Segment Start: Information
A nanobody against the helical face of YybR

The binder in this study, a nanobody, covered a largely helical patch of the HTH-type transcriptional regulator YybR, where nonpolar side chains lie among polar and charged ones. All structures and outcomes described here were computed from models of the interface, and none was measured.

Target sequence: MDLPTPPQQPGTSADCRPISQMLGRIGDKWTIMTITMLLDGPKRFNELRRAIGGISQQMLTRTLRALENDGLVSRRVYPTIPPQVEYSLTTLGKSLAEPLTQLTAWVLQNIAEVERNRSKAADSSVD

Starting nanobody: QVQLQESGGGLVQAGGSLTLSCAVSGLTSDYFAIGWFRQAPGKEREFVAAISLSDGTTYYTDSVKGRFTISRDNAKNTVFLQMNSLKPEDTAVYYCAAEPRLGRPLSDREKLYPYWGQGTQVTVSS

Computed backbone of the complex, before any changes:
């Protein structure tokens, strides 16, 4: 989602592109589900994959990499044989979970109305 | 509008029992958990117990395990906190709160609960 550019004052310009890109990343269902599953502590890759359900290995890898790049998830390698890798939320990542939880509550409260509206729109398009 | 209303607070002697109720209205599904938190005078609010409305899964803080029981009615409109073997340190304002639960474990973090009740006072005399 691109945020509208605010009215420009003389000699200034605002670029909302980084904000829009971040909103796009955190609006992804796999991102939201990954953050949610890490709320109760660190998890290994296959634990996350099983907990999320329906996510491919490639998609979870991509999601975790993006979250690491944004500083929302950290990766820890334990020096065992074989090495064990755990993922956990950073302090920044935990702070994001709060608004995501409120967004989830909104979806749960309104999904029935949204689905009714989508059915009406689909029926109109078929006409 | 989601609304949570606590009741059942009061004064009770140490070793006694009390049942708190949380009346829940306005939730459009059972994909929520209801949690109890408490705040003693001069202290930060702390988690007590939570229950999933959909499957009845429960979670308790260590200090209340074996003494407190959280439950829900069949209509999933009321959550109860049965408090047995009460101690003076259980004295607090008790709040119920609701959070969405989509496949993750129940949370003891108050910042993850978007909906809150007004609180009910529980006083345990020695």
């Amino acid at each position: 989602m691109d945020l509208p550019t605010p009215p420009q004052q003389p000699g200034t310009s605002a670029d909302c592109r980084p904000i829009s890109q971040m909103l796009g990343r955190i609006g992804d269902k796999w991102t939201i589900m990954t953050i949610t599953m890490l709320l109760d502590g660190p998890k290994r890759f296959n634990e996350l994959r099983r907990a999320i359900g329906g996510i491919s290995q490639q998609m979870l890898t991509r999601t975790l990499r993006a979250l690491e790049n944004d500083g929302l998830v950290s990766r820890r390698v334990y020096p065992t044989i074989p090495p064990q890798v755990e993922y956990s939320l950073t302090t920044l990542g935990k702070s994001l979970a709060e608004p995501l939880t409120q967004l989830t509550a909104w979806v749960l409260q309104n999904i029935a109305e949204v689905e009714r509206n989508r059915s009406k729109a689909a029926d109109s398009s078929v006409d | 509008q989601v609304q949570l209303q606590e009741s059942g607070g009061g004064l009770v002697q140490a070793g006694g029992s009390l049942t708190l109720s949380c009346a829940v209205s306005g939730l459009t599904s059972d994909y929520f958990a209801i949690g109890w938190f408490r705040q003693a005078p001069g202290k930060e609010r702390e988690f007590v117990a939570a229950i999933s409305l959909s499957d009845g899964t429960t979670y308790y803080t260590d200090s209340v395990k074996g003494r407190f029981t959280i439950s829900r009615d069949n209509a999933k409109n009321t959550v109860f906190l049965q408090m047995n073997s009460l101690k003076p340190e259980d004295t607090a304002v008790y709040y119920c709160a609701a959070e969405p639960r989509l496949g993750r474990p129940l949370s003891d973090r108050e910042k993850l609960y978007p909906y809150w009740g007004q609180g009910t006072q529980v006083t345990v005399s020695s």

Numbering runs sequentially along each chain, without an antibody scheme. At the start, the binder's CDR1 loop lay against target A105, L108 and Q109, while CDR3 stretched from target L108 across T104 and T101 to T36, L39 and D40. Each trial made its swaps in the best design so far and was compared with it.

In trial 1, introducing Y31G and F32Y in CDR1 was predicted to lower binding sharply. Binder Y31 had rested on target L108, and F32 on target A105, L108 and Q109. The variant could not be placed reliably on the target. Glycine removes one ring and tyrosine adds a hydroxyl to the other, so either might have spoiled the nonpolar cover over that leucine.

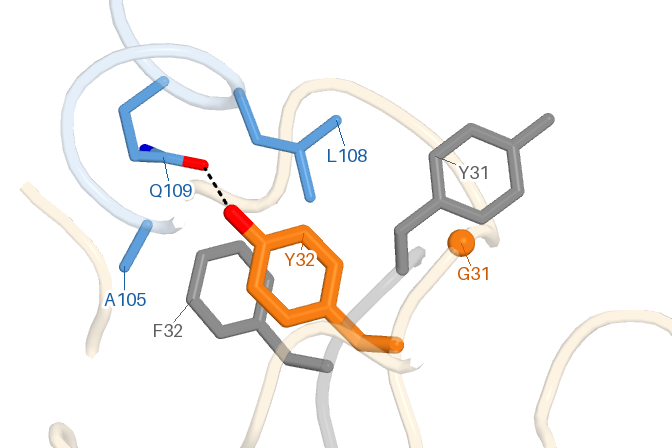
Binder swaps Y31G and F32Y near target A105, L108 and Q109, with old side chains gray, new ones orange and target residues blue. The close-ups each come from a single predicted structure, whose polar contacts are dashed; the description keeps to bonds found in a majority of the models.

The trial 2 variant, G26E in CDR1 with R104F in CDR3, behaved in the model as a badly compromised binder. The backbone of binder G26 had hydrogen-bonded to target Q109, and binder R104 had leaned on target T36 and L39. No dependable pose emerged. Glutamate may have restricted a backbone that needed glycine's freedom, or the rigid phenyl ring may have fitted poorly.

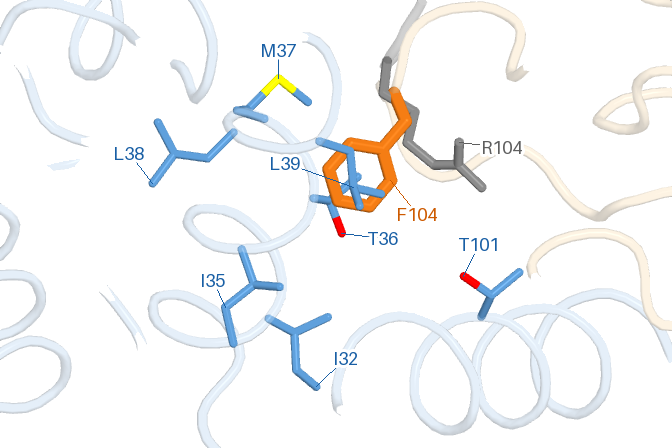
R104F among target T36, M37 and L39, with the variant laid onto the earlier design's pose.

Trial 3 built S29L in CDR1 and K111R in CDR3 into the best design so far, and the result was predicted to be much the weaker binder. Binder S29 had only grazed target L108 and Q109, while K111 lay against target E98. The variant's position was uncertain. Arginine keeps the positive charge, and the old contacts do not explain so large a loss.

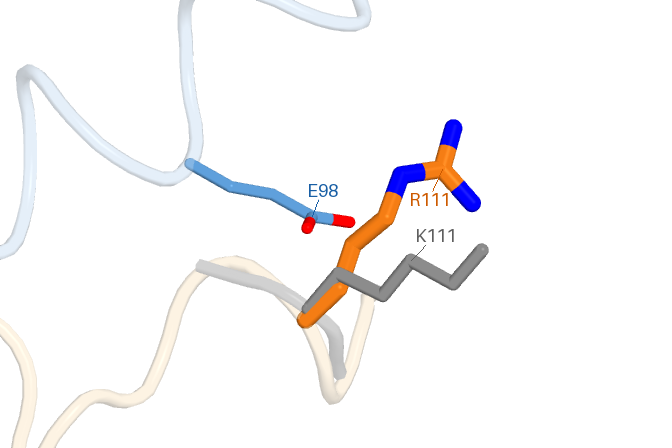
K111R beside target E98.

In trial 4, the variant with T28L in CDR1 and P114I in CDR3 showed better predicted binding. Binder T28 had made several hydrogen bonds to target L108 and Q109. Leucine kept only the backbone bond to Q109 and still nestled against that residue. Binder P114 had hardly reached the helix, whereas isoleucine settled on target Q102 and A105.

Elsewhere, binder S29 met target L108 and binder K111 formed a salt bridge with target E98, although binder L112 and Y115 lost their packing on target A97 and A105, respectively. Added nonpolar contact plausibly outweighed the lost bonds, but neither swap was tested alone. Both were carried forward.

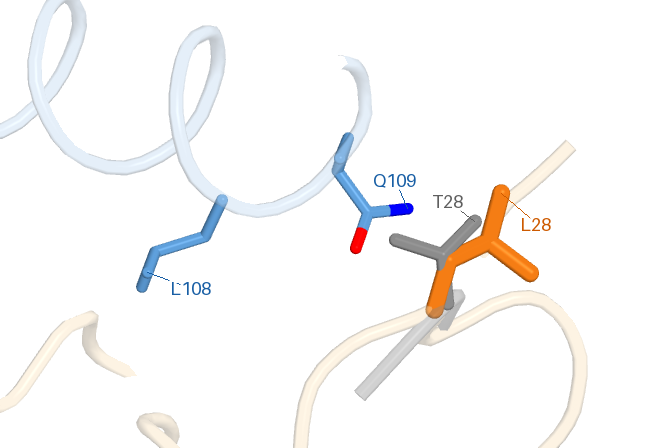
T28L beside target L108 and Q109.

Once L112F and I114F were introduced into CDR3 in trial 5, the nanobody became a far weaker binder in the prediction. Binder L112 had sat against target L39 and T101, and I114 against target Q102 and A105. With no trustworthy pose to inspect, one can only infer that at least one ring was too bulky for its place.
Segment End: Information
All of the records above should be reproduced exactly, with the pictures left out.

▸ Task output:
A nanobody against the helical face of YybR

The binder in this study, a nanobody, covered a largely helical patch of the HTH-type transcriptional regulator YybR, where nonpolar side chains lie among polar and charged ones. All structures and outcomes described here were computed from models of the interface, and none was measured.

Target sequence: MDLPTPPQQPGTSADCRPISQMLGRIGDKWTIMTITMLLDGPKRFNELRRAIGGISQQMLTRTLRALENDGLVSRRVYPTIPPQVEYSLTTLGKSLAEPLTQLTAWVLQNIAEVERNRSKAADSSVD

Starting nanobody: QVQLQESGGGLVQAGGSLTLSCAVSGLTSDYFAIGWFRQAPGKEREFVAAISLSDGTTYYTDSVKGRFTISRDNAKNTVFLQMNSLKPEDTAVYYCAAEPRLGRPLSDREKLYPYWGQGTQVTVSS

Computed backbone of the complex, before any changes:
């Protein structure tokens, strides 16, 4: 989602592109589900994959990499044989979970109305 | 509008029992958990117990395990906190709160609960 550019004052310009890109990343269902599953502590890759359900290995890898790049998830390698890798939320990542939880509550409260509206729109398009 | 209303607070002697109720209205599904938190005078609010409305899964803080029981009615409109073997340190304002639960474990973090009740006072005399 691109945020509208605010009215420009003389000699200034605002670029909302980084904000829009971040909103796009955190609006992804796999991102939201990954953050949610890490709320109760660190998890290994296959634990996350099983907990999320329906996510491919490639998609979870991509999601975790993006979250690491944004500083929302950290990766820890334990020096065992074989090495064990755990993922956990950073302090920044935990702070994001709060608004995501409120967004989830909104979806749960309104999904029935949204689905009714989508059915009406689909029926109109078929006409 | 989601609304949570606590009741059942009061004064009770140490070793006694009390049942708190949380009346829940306005939730459009059972994909929520209801949690109890408490705040003693001069202290930060702390988690007590939570229950999933959909499957009845429960979670308790260590200090209340074996003494407190959280439950829900069949209509999933009321959550109860049965408090047995009460101690003076259980004295607090008790709040119920609701959070969405989509496949993750129940949370003891108050910042993850978007909906809150007004609180009910529980006083345990020695």
């Amino acid at each position: 989602m691109d945020l509208p550019t605010p009215p420009q004052q003389p000699g200034t310009s605002a670029d909302c592109r980084p904000i829009s890109q971040m909103l796009g990343r955190i609006g992804d269902k796999w991102t939201i589900m990954t953050i949610t599953m890490l709320l109760d502590g660190p998890k290994r890759f296959n634990e996350l994959r099983r907990a999320i359900g329906g996510i491919s290995q490639q998609m979870l890898t991509r999601t975790l990499r993006a979250l690491e790049n944004d500083g929302l998830v950290s990766r820890r390698v334990y020096p065992t044989i074989p090495p064990q890798v755990e993922y956990s939320l950073t302090t920044l990542g935990k702070s994001l979970a709060e608004p995501l939880t409120q967004l989830t509550a909104w979806v749960l409260q309104n999904i029935a109305e949204v689905e009714r509206n989508r059915s009406k729109a689909a029926d109109s398009s078929v006409d | 509008q989601v609304q949570l209303q606590e009741s059942g607070g009061g004064l009770v002697q140490a070793g006694g029992s009390l049942t708190l109720s949380c009346a829940v209205s306005g939730l459009t599904s059972d994909y929520f958990a209801i949690g109890w938190f408490r705040q003693a005078p001069g202290k930060e609010r702390e988690f007590v117990a939570a229950i999933s409305l959909s499957d009845g899964t429960t979670y308790y803080t260590d200090s209340v395990k074996g003494r407190f029981t959280i439950s829900r009615d069949n209509a999933k409109n009321t959550v109860f906190l049965q408090m047995n073997s009460l101690k003076p340190e259980d004295t607090a304002v008790y709040y119920c709160a609701a959070e969405p639960r989509l496949g993750r474990p129940l949370s003891d973090r108050e910042k993850l609960y978007p909906y809150w009740g007004q609180g009910t006072q529980v006083t345990v005399s020695s």

Numbering runs sequentially along each chain, without an antibody scheme. At the start, the binder's CDR1 loop lay against target A105, L108 and Q109, while CDR3 stretched from target L108 across T104 and T101 to T36, L39 and D40. Each trial made its swaps in the best design so far and was compared with it.

In trial 1, introducing Y31G and F32Y in CDR1 was predicted to lower binding sharply. Binder Y31 had rested on target L108, and F32 on target A105, L108 and Q109. The variant could not be placed reliably on the target. Glycine removes one ring and tyrosine adds a hydroxyl to the other, so either might have spoiled the nonpolar cover over that leucine.

Binder swaps Y31G and F32Y near target A105, L108 and Q109, with old side chains gray, new ones orange and target residues blue. The close-ups each come from a single predicted structure, whose polar contacts are dashed; the description keeps to bonds found in a majority of the models.

The trial 2 variant, G26E in CDR1 with R104F in CDR3, behaved in the model as a badly compromised binder. The backbone of binder G26 had hydrogen-bonded to target Q109, and binder R104 had leaned on target T36 and L39. No dependable pose emerged. Glutamate may have restricted a backbone that needed glycine's freedom, or the rigid phenyl ring may have fitted poorly.

R104F among target T36, M37 and L39, with the variant laid onto the earlier design's pose.

Trial 3 built S29L in CDR1 and K111R in CDR3 into the best design so far, and the result was predicted to be much the weaker binder. Binder S29 had only grazed target L108 and Q109, while K111 lay against target E98. The variant's position was uncertain. Arginine keeps the positive charge, and the old contacts do not explain so large a loss.

K111R beside target E98.

In trial 4, the variant with T28L in CDR1 and P114I in CDR3 showed better predicted binding. Binder T28 had made several hydrogen bonds to target L108 and Q109. Leucine kept only the backbone bond to Q109 and still nestled against that residue. Binder P114 had hardly reached the helix, whereas isoleucine settled on target Q102 and A105.

Elsewhere, binder S29 met target L108 and binder K111 formed a salt bridge with target E98, although binder L112 and Y115 lost their packing on target A97 and A105, respectively. Added nonpolar contact plausibly outweighed the lost bonds, but neither swap was tested alone. Both were carried forward.

T28L beside target L108 and Q109.

Once L112F and I114F were introduced into CDR3 in trial 5, the nanobody became a far weaker binder in the prediction. Binder L112 had sat against target L39 and T101, and I114 against target Q102 and A105. With no trustworthy pose to inspect, one can only infer that at least one ring was too bulky for its place.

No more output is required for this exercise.